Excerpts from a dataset

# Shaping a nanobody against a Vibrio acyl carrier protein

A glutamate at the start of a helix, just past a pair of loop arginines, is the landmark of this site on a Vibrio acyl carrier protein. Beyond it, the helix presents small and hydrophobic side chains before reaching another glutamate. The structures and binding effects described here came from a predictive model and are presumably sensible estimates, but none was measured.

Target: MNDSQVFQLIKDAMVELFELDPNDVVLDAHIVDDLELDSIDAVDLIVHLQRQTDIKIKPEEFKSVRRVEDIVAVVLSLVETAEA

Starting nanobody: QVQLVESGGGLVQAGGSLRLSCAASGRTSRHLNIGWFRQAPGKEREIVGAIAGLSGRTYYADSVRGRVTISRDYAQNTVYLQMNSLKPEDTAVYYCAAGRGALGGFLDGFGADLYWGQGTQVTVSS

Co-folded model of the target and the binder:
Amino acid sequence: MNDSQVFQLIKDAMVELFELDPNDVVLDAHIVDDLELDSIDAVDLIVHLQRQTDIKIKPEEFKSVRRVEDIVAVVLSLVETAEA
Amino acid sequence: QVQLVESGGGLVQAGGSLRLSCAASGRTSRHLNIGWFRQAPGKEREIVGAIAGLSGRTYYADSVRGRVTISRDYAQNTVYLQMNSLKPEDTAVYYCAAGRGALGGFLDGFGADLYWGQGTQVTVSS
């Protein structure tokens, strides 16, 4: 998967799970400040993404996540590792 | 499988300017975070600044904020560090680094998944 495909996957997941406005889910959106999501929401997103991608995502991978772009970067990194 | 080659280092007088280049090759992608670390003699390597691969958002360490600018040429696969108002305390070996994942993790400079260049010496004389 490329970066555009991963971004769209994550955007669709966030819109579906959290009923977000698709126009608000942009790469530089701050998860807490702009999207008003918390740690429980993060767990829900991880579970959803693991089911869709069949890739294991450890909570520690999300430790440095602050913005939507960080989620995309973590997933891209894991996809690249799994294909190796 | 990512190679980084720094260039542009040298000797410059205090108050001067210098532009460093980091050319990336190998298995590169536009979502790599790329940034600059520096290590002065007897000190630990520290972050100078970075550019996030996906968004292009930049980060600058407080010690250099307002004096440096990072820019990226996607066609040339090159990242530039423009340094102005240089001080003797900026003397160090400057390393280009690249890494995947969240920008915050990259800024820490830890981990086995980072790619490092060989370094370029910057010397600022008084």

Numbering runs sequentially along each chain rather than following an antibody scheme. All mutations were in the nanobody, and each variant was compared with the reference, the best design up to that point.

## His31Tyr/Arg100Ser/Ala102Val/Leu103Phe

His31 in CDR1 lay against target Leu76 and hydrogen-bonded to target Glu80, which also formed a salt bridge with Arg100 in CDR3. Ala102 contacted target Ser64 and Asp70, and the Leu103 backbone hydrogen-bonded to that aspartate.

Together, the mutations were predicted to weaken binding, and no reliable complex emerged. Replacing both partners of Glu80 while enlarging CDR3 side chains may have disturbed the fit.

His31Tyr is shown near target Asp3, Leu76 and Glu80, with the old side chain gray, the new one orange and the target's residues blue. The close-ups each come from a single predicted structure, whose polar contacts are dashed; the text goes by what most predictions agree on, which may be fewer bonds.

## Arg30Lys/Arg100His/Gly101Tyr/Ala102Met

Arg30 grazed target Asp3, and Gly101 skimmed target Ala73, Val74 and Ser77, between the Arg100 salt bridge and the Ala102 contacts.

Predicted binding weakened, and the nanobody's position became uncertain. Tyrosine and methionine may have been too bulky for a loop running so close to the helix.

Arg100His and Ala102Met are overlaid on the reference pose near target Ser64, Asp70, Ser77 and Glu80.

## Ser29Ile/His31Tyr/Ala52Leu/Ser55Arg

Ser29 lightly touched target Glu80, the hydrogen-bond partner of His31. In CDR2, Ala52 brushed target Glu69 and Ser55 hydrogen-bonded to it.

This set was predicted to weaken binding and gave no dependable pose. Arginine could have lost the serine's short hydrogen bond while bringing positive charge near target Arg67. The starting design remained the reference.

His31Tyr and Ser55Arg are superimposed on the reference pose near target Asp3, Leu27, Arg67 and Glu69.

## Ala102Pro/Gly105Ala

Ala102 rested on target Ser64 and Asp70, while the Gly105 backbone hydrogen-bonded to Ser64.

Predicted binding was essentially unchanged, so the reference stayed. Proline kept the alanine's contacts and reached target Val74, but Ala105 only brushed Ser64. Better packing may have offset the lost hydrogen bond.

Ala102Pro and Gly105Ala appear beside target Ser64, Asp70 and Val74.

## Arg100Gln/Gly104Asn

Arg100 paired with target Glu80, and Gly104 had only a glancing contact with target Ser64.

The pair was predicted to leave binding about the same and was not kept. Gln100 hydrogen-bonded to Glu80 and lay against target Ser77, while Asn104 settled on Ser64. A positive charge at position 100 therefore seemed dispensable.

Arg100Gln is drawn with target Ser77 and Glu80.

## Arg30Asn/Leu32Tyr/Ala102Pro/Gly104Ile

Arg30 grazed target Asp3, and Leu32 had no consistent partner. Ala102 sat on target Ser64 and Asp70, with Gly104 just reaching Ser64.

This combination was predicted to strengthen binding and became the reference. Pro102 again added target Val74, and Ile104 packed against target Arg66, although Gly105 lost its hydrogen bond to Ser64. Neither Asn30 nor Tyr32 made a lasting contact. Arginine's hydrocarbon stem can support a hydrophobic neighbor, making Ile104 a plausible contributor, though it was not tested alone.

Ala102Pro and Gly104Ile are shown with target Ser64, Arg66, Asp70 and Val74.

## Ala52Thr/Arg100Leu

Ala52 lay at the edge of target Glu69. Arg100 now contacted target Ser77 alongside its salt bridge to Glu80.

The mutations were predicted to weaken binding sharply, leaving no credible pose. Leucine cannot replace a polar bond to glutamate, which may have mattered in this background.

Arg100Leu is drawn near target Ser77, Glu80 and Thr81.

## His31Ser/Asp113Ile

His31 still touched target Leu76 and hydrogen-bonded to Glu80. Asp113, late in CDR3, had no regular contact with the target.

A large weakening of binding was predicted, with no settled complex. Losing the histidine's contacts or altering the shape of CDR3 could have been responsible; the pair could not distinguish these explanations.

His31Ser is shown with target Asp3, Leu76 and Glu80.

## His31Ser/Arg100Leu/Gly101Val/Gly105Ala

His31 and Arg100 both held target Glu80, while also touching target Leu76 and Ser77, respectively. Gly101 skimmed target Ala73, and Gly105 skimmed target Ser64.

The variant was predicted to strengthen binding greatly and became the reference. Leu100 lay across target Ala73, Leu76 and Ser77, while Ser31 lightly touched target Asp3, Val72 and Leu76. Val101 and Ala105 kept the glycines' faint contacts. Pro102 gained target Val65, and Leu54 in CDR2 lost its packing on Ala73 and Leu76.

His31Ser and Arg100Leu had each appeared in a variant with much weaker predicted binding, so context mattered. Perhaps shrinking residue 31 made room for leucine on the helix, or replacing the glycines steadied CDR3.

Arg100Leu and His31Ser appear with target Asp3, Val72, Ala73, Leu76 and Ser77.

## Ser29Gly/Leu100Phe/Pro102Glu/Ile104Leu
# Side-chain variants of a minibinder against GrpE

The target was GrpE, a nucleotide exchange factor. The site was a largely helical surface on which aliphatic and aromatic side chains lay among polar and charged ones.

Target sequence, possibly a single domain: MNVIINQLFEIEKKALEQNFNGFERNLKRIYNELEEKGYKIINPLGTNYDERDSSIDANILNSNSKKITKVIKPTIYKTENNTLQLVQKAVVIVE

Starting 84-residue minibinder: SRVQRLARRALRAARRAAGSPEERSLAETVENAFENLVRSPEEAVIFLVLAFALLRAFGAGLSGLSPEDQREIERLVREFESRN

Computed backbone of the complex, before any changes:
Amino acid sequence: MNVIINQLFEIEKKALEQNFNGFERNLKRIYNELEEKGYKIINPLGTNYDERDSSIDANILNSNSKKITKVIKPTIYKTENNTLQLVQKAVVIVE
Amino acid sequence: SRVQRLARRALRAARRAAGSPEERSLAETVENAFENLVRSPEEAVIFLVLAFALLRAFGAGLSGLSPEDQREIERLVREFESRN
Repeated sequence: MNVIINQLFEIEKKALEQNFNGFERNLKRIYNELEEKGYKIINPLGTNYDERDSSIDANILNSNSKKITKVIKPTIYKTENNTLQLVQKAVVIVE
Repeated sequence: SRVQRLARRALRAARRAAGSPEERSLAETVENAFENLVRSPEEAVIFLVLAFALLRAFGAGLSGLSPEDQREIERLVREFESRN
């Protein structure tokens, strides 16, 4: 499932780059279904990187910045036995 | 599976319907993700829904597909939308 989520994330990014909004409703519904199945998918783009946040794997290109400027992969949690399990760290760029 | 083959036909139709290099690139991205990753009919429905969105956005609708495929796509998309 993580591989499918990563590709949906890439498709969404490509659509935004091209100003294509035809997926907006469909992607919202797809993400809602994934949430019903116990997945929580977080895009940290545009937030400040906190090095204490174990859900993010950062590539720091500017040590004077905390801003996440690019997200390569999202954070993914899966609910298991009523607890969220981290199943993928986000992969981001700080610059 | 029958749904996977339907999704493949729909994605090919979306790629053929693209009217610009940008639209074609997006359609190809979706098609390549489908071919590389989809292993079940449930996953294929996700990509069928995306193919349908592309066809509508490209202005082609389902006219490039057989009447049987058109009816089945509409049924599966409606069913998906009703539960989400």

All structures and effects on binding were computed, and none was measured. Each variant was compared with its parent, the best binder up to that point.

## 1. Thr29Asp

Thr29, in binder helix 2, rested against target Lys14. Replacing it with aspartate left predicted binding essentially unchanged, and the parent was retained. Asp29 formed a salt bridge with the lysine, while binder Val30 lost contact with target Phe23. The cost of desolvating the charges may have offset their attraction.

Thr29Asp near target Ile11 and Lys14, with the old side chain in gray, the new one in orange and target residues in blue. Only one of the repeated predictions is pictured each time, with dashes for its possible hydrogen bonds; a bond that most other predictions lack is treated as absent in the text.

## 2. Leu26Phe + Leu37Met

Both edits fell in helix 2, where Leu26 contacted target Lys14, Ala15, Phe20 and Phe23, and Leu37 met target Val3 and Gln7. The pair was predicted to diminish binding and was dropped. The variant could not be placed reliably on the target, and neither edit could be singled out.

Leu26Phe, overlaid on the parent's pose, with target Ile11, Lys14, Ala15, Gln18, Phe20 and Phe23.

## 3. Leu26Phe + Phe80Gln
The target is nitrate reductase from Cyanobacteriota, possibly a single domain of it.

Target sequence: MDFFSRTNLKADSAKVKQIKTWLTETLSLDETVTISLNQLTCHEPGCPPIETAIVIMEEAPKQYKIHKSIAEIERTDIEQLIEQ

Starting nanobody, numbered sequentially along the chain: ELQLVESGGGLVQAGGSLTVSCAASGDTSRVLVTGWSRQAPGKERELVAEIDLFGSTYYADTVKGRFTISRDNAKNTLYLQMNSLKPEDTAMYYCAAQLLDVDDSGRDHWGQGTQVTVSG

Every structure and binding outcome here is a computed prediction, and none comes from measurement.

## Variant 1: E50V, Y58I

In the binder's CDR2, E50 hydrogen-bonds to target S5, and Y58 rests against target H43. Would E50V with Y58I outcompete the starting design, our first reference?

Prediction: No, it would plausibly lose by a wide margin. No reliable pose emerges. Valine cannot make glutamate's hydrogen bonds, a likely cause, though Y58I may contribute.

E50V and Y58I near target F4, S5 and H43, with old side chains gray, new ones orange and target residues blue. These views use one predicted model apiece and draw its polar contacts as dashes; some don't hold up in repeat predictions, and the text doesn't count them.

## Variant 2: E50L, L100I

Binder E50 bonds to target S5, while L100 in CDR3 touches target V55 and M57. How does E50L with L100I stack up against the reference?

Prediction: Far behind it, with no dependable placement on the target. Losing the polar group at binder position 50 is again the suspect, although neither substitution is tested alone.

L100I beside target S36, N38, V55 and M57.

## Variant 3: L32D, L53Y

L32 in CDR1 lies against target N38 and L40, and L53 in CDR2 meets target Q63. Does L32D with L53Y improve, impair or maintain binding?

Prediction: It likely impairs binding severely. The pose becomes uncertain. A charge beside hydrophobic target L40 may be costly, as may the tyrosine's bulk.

*Work task*
Look back at the entries above and repeat, unchanged, every line from the line holding "His31Ser and Arg100Leu" through the line holding "Computed backbone of".

*Your response*
His31Ser and Arg100Leu had each appeared in a variant with much weaker predicted binding, so context mattered. Perhaps shrinking residue 31 made room for leucine on the helix, or replacing the glycines steadied CDR3.

Arg100Leu and His31Ser appear with target Asp3, Val72, Ala73, Leu76 and Ser77.

## Ser29Gly/Leu100Phe/Pro102Glu/Ile104Leu
# Side-chain variants of a minibinder against GrpE

The target was GrpE, a nucleotide exchange factor. The site was a largely helical surface on which aliphatic and aromatic side chains lay among polar and charged ones.

Target sequence, possibly a single domain: MNVIINQLFEIEKKALEQNFNGFERNLKRIYNELEEKGYKIINPLGTNYDERDSSIDANILNSNSKKITKVIKPTIYKTENNTLQLVQKAVVIVE

Starting 84-residue minibinder: SRVQRLARRALRAARRAAGSPEERSLAETVENAFENLVRSPEEAVIFLVLAFALLRAFGAGLSGLSPEDQREIERLVREFESRN

Computed backbone of the complex, before any changes:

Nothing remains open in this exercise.